_TASK DETAILS_
Within the entries below, count the lines that hold the string "gray" and give only that number.

(Stored items from a collection)
====

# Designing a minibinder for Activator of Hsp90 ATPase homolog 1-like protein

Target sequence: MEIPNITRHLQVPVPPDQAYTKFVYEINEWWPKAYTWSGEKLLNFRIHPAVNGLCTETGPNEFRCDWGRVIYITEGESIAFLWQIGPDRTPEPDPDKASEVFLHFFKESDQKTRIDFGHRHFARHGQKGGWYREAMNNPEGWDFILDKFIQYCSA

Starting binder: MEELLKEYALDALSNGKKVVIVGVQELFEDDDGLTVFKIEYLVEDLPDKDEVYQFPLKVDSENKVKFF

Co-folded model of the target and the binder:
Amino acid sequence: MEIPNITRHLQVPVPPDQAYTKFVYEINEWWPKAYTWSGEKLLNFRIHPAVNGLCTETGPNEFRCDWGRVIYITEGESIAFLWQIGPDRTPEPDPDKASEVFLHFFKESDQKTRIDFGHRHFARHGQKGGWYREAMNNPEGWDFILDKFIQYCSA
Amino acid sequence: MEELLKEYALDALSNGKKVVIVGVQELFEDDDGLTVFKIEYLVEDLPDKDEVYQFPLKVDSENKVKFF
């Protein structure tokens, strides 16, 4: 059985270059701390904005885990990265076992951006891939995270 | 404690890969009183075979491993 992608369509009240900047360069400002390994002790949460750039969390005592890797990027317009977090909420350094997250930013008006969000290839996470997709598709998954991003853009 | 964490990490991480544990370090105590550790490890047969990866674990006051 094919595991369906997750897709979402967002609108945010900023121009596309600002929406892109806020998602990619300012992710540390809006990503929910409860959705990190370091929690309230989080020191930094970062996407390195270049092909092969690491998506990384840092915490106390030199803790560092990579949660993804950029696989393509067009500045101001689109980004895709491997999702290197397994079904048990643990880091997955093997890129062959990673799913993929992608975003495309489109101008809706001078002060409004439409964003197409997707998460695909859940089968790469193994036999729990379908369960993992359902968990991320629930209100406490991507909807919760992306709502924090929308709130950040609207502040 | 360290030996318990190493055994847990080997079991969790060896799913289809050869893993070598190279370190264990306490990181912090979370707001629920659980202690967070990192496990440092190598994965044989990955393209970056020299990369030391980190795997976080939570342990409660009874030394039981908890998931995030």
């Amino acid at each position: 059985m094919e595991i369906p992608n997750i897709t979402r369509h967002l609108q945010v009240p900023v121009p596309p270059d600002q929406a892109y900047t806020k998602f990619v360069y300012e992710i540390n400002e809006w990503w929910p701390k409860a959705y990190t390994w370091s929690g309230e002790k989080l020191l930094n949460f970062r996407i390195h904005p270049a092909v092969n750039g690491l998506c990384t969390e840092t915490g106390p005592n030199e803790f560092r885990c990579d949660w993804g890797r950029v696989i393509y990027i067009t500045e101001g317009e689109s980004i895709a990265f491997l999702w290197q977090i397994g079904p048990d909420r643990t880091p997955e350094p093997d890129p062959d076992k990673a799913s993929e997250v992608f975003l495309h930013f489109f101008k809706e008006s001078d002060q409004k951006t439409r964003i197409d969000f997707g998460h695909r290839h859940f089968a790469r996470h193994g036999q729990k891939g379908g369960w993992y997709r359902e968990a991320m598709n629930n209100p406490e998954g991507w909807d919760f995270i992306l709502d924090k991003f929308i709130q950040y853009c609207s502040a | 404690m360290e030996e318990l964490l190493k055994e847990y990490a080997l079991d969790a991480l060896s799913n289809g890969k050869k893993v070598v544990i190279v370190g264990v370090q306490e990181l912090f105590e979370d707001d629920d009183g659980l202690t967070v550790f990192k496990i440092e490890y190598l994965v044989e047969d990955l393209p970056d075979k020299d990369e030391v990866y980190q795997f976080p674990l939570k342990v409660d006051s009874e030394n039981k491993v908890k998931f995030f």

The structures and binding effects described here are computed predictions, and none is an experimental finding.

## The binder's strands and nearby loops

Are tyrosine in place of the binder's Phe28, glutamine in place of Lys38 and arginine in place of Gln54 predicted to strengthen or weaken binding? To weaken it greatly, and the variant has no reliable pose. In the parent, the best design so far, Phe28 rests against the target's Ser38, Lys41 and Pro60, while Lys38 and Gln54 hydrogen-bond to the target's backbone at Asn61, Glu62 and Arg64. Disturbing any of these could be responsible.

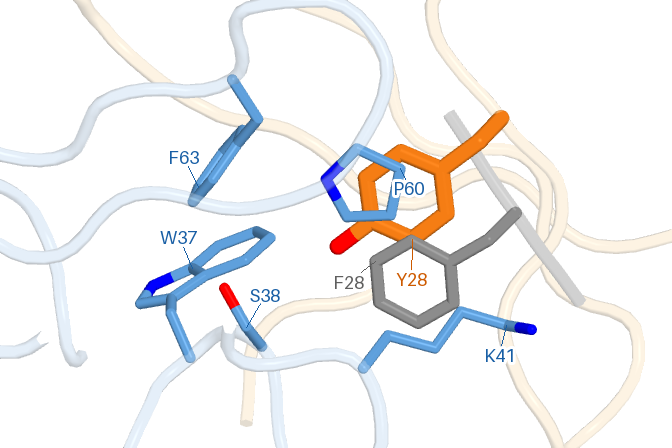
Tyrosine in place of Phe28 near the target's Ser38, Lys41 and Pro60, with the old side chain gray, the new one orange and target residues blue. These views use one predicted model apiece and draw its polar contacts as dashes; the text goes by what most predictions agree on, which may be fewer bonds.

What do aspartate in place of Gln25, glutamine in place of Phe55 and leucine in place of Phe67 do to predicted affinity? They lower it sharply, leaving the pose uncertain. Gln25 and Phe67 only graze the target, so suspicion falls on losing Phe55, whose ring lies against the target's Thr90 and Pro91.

====

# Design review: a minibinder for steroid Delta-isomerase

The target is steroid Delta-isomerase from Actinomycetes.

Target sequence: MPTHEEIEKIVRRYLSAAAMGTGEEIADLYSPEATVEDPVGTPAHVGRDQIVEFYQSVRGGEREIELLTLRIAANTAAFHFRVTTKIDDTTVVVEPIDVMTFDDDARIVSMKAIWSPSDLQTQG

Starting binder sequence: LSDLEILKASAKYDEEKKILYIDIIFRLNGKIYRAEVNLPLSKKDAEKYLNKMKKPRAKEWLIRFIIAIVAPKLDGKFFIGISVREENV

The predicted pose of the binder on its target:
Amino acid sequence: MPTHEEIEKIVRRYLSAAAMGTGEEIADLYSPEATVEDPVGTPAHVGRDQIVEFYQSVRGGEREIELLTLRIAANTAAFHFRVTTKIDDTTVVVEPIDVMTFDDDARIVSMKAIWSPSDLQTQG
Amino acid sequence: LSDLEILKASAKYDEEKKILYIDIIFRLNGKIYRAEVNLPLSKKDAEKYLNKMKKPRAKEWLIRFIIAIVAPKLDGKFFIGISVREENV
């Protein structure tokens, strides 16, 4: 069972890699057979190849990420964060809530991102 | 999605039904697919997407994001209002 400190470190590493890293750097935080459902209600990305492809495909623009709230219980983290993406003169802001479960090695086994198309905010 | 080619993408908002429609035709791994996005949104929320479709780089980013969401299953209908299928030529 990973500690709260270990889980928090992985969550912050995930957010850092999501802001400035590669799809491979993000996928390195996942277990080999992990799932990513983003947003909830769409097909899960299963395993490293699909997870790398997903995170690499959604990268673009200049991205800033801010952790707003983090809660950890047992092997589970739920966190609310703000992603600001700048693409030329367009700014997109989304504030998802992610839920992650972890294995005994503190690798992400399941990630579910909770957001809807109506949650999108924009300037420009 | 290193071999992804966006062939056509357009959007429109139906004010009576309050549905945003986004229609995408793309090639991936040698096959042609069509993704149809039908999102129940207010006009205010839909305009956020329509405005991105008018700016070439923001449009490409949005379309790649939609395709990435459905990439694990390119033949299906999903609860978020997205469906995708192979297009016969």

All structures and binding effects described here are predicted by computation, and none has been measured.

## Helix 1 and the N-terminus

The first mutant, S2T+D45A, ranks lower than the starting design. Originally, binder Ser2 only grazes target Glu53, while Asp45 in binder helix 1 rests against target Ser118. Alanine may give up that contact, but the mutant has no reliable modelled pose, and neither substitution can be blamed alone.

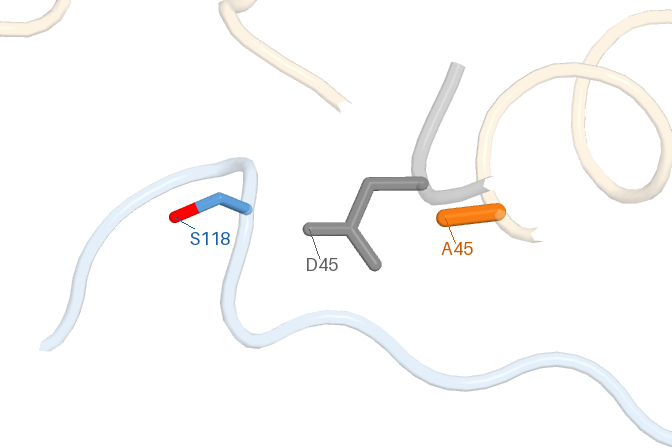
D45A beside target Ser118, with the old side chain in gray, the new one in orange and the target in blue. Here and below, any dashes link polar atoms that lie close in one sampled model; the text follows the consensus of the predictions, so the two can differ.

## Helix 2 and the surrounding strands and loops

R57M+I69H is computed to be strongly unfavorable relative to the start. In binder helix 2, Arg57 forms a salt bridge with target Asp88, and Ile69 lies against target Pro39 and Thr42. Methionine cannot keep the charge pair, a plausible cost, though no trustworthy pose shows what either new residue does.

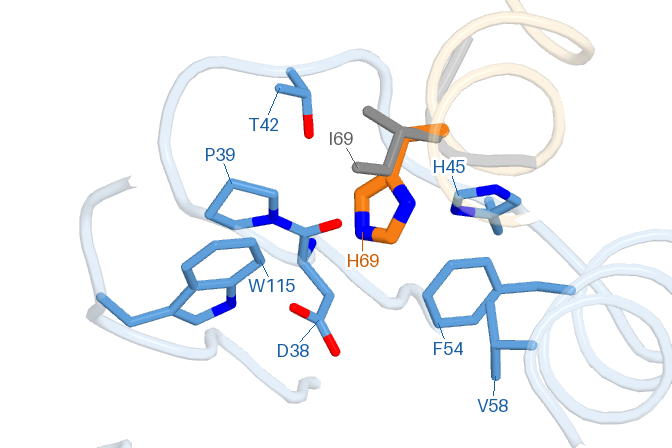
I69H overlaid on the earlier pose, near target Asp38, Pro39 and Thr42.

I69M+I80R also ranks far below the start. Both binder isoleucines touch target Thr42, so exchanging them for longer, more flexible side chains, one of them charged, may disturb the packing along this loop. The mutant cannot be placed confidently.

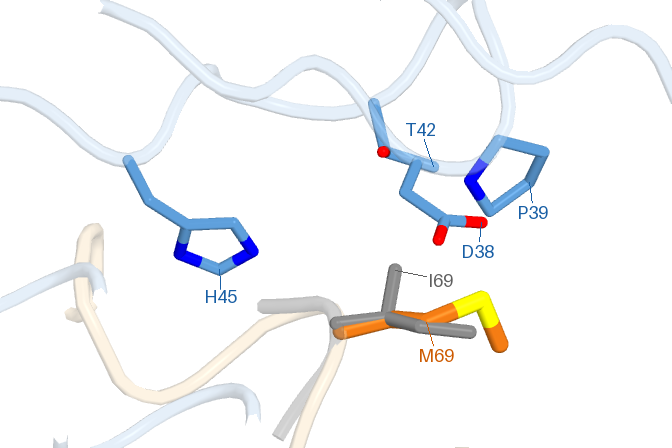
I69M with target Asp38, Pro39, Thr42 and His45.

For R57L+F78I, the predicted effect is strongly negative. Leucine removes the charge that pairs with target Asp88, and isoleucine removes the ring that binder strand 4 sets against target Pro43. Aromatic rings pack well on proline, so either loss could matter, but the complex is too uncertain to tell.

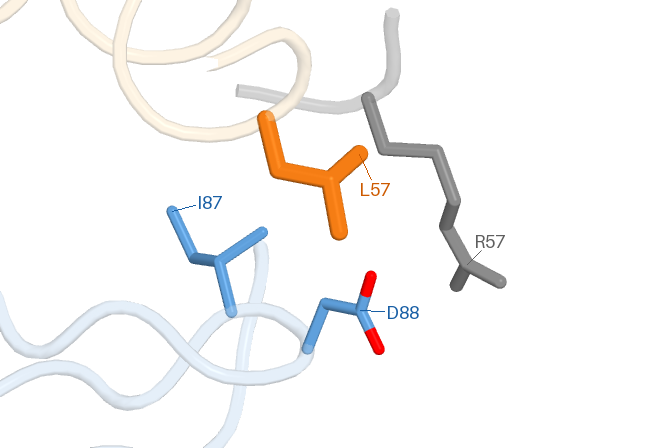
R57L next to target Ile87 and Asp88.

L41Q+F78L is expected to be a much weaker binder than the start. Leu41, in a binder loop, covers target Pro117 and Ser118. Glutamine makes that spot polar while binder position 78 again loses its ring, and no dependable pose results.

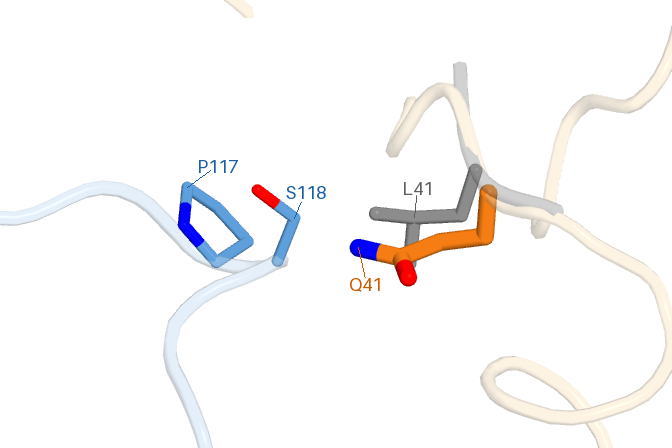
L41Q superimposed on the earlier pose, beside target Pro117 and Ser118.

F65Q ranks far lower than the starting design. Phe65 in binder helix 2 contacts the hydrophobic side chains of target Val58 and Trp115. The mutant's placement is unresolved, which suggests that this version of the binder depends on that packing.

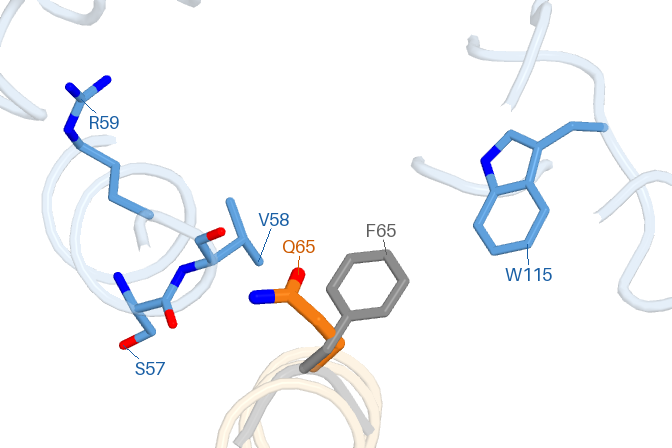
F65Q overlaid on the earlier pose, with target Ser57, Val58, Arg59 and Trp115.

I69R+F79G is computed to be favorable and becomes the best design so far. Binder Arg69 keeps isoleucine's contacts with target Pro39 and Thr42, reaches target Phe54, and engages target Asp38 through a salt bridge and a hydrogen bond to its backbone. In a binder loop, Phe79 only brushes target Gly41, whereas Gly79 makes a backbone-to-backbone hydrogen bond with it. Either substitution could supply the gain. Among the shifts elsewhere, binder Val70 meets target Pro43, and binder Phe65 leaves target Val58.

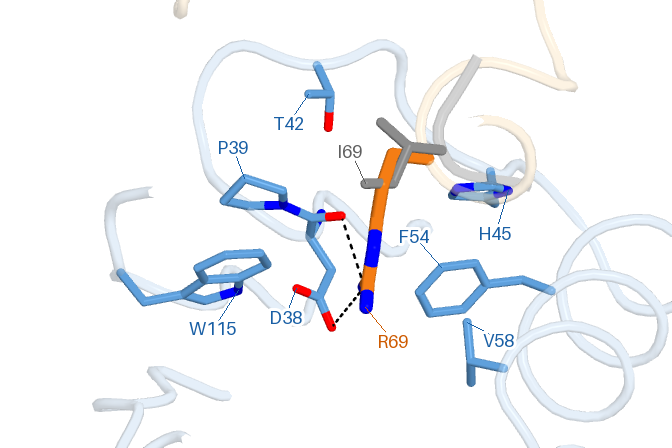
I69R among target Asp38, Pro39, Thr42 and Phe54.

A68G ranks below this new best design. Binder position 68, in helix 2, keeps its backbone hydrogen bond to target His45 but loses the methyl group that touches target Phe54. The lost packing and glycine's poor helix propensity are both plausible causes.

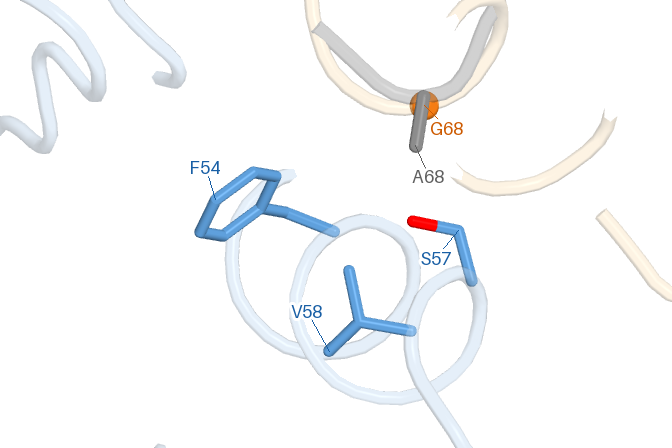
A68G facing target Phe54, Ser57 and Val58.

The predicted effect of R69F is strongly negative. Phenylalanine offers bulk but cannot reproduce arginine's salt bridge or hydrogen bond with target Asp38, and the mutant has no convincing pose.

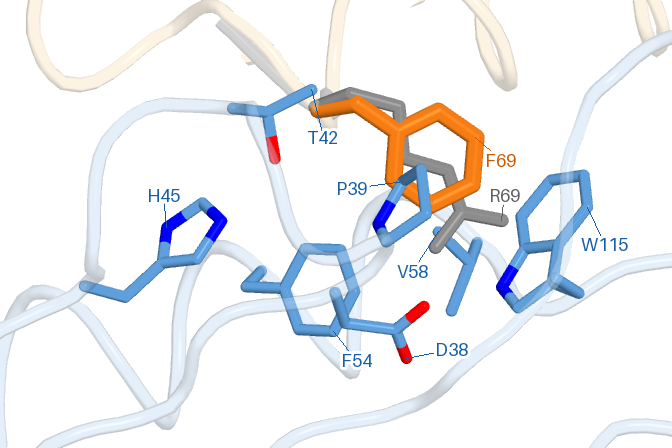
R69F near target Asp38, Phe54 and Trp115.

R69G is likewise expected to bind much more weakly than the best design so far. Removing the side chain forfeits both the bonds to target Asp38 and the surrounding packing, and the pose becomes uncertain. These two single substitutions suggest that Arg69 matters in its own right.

====

_ANSWER SECTION_
2